In the 1928, three-part Scenes in a Tin Can Alley that gives the album its title, and in the subsequent Village Scenes, written in 1942, in the Three Miniature Portraits of Uncle Ned, a work begun in 1932 and completed nine years later, in the lively Cotton Dance (Presto), penned circa 1940, and in the poignantly unassuming Thumbnail Sketches of a Day in the Life of a Washerwoman, composed between 1938 and 1942, the masterful yet largely and unjustly ignored up until now Florence Price (1887 – 1953) amply demonstrated how a female artist of color could survive against all odds in a racist society and ultimately triumph even if posthumously, thanks to talent and dogged perseverance.
Florence Price mines the quotidian, the folksy, the humorous, the quintessentially Black in rhythms and in melodies, even as she straddles the American and the European, the classical and the jazzy, the urban and the bucolic, the heartfelt and the soberly objective, in music that not for a moment lapses into the imitative or sentimental or patronizing, yet always remains imbued with intense emotion and zest.

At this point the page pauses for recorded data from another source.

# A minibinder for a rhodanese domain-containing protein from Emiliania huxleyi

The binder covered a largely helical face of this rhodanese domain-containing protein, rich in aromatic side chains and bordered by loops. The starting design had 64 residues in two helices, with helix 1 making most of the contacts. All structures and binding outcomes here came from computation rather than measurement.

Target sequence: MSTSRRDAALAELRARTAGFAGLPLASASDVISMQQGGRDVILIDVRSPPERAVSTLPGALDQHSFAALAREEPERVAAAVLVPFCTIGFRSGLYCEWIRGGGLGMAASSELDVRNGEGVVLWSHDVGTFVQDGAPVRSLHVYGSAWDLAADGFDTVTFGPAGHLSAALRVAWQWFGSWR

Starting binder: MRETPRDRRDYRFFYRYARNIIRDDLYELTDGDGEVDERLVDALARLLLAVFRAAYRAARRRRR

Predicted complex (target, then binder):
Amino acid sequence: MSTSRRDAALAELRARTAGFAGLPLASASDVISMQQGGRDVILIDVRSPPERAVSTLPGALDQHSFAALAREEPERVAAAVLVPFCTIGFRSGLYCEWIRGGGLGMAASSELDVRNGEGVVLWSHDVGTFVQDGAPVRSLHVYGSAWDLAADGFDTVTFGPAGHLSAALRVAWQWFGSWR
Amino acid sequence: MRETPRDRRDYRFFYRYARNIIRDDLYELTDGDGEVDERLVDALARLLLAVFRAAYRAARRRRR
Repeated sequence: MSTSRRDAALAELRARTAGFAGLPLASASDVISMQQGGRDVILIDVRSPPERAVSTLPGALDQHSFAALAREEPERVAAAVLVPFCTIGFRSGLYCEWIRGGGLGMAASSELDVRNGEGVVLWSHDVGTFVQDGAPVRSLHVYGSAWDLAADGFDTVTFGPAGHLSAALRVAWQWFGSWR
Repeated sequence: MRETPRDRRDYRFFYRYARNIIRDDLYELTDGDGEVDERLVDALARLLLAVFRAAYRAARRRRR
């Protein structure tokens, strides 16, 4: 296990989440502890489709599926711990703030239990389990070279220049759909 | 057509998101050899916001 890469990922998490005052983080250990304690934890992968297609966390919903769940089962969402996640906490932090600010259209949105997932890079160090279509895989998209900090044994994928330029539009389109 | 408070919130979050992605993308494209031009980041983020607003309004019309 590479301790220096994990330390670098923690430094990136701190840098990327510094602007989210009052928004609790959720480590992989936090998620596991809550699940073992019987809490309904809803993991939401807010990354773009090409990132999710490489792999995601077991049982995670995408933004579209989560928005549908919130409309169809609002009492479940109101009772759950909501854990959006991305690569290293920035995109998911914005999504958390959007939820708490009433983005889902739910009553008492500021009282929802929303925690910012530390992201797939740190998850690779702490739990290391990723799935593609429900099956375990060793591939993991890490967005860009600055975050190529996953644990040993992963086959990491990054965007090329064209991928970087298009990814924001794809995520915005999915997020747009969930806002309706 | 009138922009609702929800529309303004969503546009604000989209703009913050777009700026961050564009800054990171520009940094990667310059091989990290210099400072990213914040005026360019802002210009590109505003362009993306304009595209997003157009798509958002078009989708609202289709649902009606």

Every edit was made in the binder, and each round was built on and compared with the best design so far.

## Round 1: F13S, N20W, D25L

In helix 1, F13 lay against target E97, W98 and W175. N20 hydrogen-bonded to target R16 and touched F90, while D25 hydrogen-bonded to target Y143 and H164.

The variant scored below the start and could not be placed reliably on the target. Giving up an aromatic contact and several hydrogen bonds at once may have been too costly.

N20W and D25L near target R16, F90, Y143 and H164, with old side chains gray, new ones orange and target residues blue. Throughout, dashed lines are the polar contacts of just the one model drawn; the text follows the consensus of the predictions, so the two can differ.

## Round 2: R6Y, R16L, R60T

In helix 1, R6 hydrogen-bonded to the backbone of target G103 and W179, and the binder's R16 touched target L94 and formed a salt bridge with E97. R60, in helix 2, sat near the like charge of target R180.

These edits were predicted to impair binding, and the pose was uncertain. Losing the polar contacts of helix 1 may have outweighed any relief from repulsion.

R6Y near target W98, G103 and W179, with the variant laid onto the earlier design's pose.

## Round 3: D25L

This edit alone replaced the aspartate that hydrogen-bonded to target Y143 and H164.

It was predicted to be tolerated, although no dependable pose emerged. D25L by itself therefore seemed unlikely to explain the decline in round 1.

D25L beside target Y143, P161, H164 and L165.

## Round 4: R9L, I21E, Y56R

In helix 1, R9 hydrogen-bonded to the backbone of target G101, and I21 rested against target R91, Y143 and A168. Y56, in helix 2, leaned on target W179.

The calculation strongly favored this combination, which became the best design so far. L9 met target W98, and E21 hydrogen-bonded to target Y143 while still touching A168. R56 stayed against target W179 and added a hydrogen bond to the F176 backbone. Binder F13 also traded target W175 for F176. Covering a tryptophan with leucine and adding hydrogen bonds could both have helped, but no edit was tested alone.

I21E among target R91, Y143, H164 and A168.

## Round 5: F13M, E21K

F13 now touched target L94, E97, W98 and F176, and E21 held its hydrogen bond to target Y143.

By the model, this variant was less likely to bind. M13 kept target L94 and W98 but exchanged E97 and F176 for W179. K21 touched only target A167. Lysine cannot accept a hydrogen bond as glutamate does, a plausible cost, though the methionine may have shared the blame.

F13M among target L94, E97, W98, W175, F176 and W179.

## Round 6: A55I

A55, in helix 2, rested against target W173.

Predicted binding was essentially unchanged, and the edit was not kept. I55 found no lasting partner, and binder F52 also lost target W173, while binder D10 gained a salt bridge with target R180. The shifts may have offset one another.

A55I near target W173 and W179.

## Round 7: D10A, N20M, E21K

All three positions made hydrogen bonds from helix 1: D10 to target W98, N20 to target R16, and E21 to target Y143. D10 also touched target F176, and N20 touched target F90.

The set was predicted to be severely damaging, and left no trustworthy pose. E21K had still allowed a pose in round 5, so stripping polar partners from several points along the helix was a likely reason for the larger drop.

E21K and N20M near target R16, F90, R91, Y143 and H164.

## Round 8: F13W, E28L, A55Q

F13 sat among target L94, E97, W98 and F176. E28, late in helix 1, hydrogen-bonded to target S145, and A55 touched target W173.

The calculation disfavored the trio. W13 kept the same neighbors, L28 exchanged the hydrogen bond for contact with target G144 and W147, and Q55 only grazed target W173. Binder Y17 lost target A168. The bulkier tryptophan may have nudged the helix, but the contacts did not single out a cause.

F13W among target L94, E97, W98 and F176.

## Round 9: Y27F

Fully and self-effacingly at the service of the music, pianist Josh Tatsuo Cullen displays a commanding technical arsenal coupled to elegant musicality and profound and evocative sensitivity in a lovingly curated and annotated album that ranges in its selections from the rhapsodic to the dance-like, from the brief in duration 37-second “Gay Moment” to still succinct six-minute-short pieces, to each of which he gives in each of twenty tracks in an hour-long recording, his detailed and utmost care.
We salute Josh Tatsuo Cullen, a young artist who shuns the flash and dash of many of today’s careers in Classical music, as he quietly and fastidiously explores instead the gems that can be found off the numbingly repetitive beaten path.